Methodology

We make decisions based on the empirical analysis of financial data. Our focus is rooted in science and technology, transforming the way investment decisions are made.

  The forecasting and anticipation capacity that humans have regarding the price of a given instrument is very limited. That is why at Ursa, we use the scientific method to identify recurring behavioral patterns in the various markets and the specific variables that determine the price. In this way, we detect potential opportunities that can be taken advantage of by our investment systems.

  Alpha, which is how we quantify our mathematical investment advantage over the markets, comes from empirical and rigorous metrics that, together with the creation of indicators and use of alternative data, allow us to develop successful investment systems.
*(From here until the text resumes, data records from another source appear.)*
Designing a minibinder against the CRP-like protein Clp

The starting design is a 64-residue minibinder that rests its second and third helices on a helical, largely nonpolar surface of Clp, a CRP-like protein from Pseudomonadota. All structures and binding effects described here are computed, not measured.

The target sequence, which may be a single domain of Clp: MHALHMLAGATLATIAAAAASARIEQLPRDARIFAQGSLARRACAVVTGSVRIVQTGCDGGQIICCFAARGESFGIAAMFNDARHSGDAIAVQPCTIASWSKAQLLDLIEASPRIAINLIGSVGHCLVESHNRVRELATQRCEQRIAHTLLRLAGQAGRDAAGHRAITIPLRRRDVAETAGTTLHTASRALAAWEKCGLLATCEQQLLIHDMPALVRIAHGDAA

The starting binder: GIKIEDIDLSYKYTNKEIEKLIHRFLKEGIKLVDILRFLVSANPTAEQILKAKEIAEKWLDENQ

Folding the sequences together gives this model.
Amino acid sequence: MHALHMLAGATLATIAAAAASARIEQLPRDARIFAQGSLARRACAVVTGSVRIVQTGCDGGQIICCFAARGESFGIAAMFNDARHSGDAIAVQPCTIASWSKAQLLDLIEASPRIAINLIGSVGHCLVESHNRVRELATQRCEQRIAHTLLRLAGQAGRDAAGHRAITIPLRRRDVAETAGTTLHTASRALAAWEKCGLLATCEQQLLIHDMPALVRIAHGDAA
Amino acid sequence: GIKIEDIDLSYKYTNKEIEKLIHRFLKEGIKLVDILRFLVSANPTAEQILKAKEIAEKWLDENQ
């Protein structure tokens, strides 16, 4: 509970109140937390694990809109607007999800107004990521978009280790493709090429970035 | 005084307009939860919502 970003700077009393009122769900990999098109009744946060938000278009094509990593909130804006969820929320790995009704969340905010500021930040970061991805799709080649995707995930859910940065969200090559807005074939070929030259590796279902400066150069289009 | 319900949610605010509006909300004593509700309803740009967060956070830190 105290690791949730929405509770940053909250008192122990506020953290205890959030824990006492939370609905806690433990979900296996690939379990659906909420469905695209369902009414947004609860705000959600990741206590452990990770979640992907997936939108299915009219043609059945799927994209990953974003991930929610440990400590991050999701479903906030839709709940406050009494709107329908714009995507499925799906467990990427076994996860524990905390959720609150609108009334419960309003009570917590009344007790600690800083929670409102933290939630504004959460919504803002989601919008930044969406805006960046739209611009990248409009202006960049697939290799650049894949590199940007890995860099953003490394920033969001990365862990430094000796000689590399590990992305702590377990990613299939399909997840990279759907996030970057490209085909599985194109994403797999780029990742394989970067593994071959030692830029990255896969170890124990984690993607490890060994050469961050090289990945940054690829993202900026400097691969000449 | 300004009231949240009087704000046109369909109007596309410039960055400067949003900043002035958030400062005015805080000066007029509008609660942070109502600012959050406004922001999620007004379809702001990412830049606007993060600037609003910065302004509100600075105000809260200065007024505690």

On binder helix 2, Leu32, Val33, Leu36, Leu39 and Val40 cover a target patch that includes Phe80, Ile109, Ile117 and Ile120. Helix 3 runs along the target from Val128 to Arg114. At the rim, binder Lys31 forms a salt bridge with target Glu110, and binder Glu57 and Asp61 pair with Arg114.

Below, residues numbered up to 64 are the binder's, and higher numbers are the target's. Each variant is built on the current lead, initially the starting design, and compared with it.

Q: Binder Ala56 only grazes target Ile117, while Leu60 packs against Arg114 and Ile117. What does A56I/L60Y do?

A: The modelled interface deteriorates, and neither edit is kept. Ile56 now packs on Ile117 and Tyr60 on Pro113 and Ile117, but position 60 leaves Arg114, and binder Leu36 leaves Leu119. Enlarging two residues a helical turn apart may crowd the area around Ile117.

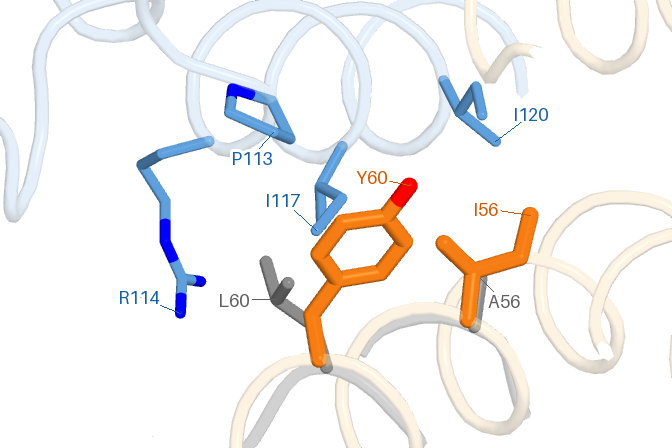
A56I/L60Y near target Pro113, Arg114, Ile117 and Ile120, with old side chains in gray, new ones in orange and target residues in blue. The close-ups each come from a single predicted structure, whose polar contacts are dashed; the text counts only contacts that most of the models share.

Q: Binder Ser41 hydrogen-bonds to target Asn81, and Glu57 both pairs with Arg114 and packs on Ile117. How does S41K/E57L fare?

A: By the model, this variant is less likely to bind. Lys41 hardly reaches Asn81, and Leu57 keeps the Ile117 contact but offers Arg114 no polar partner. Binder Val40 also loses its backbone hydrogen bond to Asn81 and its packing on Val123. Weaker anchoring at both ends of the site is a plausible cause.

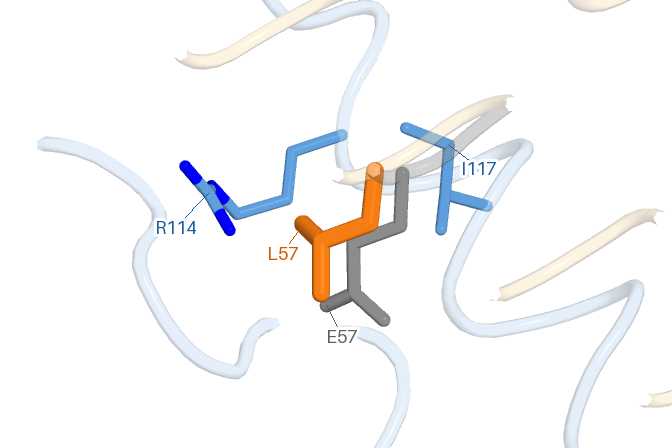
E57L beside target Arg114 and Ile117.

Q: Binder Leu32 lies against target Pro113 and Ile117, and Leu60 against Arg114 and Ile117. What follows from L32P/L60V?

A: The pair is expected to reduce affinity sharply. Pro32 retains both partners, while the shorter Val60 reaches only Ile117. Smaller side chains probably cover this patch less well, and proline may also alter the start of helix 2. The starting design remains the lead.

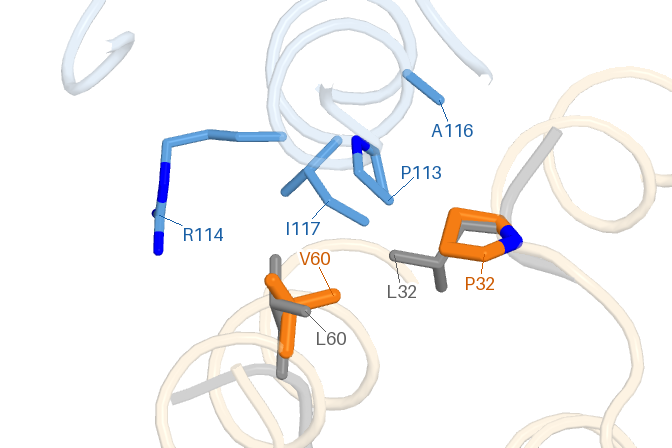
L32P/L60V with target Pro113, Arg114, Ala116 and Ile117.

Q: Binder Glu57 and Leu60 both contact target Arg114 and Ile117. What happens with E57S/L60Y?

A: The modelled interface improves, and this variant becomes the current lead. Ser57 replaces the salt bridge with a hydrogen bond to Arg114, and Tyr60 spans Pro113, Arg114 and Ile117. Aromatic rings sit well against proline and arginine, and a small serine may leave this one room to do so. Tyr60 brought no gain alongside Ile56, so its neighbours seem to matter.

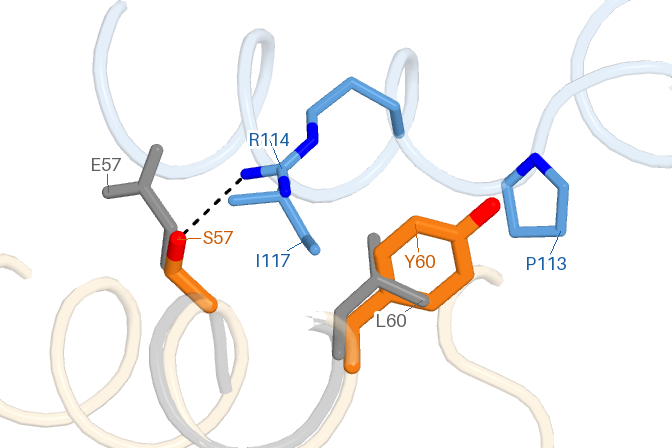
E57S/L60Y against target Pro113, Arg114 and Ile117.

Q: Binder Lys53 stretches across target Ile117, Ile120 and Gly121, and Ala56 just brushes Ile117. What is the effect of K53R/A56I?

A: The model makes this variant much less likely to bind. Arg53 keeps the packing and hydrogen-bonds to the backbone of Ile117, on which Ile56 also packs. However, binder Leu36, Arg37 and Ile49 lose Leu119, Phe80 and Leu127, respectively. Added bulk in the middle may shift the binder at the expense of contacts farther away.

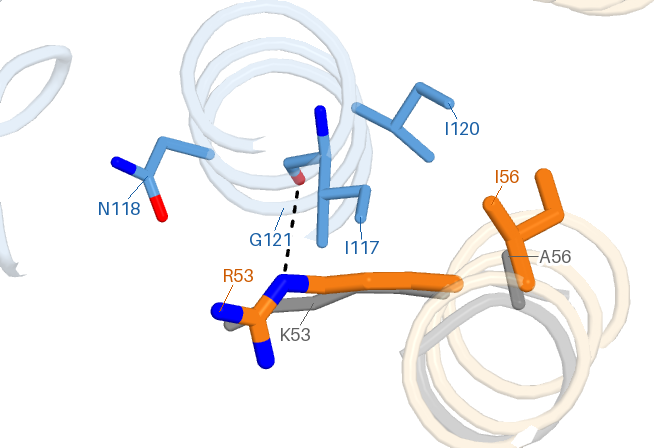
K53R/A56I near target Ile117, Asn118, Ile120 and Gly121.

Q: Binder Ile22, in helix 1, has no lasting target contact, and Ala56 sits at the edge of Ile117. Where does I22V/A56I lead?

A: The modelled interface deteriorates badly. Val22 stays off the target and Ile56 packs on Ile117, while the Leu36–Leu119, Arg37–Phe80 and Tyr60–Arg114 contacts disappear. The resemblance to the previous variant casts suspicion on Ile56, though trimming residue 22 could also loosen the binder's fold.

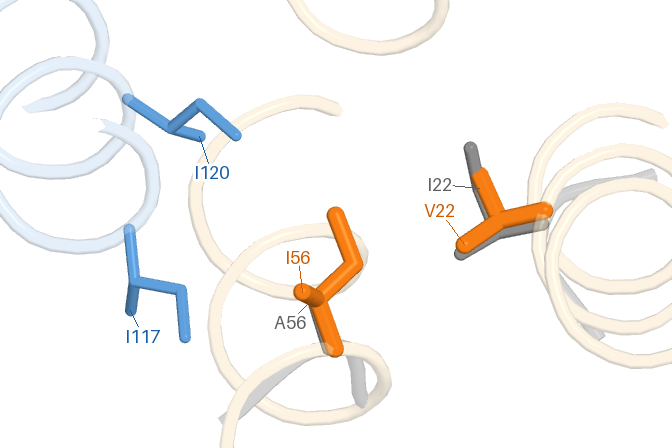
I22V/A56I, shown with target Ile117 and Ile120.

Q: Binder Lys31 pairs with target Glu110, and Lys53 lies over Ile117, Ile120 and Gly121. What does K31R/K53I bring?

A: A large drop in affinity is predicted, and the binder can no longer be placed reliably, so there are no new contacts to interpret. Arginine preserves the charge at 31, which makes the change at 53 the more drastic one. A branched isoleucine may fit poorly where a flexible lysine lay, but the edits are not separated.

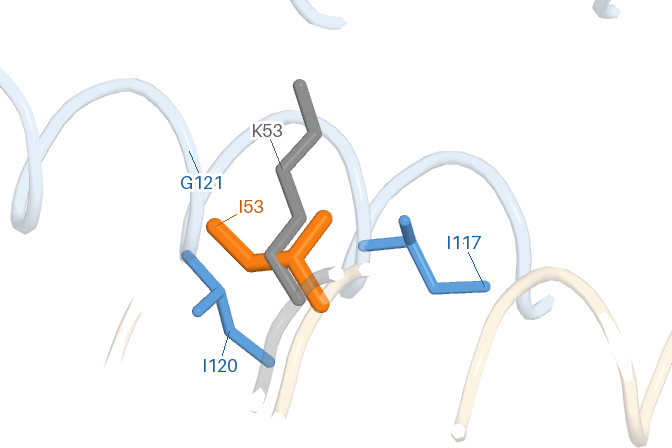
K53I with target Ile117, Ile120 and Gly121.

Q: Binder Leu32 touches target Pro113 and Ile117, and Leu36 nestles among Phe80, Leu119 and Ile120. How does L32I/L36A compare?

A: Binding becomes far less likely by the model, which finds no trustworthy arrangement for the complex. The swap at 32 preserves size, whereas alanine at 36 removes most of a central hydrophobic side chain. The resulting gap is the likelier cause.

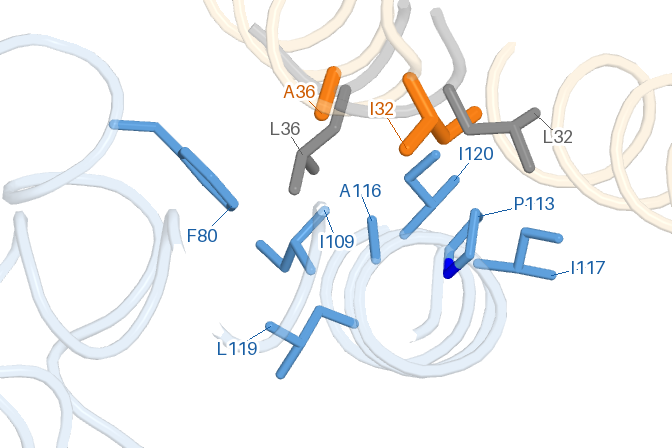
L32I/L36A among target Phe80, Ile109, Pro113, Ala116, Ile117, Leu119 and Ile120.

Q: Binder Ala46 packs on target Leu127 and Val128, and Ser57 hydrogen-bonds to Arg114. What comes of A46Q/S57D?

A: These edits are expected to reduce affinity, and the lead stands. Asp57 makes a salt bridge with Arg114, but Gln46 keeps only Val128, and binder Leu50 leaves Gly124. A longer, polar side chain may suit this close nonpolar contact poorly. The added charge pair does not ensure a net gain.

  Data management is a fundamental part of the alpha determination process. The more extensive and diverse the data sets available, the greater the scope and probability of success in corroborating or refuting hypotheses, ideas and inferences about the behavior of a market under specific conditions.

  The formulation of specific hypotheses in the search for alpha typically aligns with observations that occur recurrently in the data, or that have a consistent logic depending on the nature of the market and the human psychology on which it is based. That is why Ursa's experience in operating financial markets is essential.

  Algorithmic investment systems that are obtained from the hypotheses that successfully generate alpha are tested extensively under different market conditions and different execution mechanisms. Before operating them, they go through an incubation period, where we confirm that our results are robust, and are kept under constant monitoring to confirm that the alpha calculated during development is consistent with the alpha observed during operation. The result of this process allows us to create algorithms with proven mathematical advantage.

Design Process

Hypothesis and Quantitative Analysis

Preparation of premises and quantitative analysis of market behavior.

Design and BackTesting

Ruleset and filters formulation that capture presented opportunities, tested on historical data.

Evaluation and Optimization

Analysis and sensitivity tests of statistical performance to optimize parameters.

Risk Management

Definition of risk management policies, protections, position sizes and rebalancing frequencies.

Operational Implementation

Selection of intermediaries for execution considering costs, reliability, degree of service and liquidity. Development of algorithms for automated execution.

Periodic Review

Evaluation of the performance of the algorithm in its theoretical basis and real operation. Continuous improvement on parameters and risk measurements.